------ Source records ------
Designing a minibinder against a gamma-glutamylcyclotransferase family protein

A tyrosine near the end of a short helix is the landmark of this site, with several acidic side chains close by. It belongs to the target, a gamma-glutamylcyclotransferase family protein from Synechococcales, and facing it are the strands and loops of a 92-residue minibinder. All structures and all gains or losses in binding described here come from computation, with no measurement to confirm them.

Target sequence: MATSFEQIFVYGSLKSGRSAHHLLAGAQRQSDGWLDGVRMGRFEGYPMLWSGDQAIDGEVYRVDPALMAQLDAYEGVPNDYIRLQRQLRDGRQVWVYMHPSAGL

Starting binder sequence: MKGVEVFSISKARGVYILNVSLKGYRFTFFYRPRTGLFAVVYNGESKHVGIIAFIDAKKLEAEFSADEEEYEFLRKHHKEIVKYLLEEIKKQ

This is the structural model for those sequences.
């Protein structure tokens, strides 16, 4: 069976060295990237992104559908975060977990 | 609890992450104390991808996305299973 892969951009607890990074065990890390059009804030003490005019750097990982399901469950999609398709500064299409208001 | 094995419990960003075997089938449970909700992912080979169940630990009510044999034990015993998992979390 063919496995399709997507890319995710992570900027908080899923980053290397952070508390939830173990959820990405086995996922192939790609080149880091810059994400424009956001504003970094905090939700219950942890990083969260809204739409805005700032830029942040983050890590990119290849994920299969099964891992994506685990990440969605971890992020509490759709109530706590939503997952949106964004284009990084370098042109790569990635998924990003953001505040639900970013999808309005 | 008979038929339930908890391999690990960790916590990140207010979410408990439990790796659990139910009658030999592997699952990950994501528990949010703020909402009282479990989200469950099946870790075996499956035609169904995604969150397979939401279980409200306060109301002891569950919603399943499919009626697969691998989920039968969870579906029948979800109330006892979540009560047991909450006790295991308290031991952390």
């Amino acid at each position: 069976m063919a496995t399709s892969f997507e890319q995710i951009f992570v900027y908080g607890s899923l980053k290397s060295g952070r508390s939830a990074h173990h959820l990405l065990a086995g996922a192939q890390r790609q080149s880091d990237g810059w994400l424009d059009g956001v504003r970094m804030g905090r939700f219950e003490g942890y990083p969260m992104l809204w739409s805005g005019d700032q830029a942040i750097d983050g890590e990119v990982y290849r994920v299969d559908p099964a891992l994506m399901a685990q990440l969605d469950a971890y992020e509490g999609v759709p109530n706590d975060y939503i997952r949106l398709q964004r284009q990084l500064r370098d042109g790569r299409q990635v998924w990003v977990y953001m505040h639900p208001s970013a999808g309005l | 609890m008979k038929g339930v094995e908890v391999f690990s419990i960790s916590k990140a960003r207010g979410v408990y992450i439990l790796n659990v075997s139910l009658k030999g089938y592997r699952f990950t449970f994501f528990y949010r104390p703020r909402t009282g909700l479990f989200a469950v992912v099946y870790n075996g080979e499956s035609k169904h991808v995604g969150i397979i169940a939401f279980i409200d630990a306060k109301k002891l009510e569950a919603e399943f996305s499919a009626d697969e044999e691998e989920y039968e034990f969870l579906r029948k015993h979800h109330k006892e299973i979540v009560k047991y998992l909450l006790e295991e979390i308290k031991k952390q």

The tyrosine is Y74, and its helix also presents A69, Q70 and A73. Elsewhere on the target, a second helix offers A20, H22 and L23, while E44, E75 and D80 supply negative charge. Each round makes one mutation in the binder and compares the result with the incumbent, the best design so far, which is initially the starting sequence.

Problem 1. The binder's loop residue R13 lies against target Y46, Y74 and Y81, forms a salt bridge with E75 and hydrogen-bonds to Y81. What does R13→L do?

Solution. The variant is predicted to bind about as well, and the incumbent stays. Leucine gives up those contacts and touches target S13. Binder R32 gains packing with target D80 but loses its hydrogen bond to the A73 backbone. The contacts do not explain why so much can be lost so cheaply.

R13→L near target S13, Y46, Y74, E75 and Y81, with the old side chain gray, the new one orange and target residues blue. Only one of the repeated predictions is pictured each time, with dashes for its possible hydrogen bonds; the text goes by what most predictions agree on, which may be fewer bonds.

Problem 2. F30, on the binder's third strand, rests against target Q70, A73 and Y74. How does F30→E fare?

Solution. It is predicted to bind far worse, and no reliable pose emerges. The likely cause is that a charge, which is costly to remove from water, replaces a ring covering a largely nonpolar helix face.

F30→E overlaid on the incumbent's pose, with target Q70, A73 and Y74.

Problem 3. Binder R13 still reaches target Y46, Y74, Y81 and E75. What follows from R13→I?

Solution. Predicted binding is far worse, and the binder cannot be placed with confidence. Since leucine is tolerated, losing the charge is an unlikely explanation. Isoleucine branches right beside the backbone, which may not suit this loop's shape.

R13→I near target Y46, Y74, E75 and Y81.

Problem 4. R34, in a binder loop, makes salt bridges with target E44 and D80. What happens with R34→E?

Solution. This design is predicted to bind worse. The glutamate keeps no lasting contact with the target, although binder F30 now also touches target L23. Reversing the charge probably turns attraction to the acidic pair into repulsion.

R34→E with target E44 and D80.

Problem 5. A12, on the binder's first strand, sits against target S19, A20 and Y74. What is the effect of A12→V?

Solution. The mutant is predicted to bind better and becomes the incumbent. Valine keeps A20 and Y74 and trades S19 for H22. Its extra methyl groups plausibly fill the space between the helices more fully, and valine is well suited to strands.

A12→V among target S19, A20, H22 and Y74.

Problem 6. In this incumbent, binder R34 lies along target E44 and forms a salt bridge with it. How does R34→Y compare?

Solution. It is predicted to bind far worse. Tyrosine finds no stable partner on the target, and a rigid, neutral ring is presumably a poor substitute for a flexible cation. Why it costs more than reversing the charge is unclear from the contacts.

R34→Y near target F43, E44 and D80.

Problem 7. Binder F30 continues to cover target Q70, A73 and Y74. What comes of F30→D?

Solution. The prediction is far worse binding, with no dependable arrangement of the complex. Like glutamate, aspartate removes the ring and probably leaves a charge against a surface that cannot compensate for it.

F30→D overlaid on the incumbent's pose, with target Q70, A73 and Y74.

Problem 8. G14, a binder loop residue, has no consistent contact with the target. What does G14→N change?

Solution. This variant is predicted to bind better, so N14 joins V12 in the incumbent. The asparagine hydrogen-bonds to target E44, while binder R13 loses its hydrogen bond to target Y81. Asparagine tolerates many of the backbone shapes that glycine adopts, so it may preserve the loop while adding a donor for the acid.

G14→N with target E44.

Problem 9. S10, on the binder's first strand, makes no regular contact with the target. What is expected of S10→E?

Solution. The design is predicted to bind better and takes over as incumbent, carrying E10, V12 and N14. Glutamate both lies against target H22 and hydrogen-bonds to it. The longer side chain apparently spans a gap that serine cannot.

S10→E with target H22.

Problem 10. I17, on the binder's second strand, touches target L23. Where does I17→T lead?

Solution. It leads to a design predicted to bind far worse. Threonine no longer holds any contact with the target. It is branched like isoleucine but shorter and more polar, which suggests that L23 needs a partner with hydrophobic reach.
------
* [Task statement]
Please give an exact copy of the lines above, beginning with the line containing "Problem 1. The" and running through the line containing "Solution. The variant", and of no other lines.

* [Solution to this exercise]
Problem 1. The binder's loop residue R13 lies against target Y46, Y74 and Y81, forms a salt bridge with E75 and hydrogen-bonds to Y81. What does R13→L do?

Solution. The variant is predicted to bind about as well, and the incumbent stays. Leucine gives up those contacts and touches target S13. Binder R32 gains packing with target D80 but loses its hydrogen bond to the A73 backbone. The contacts do not explain why so much can be lost so cheaply.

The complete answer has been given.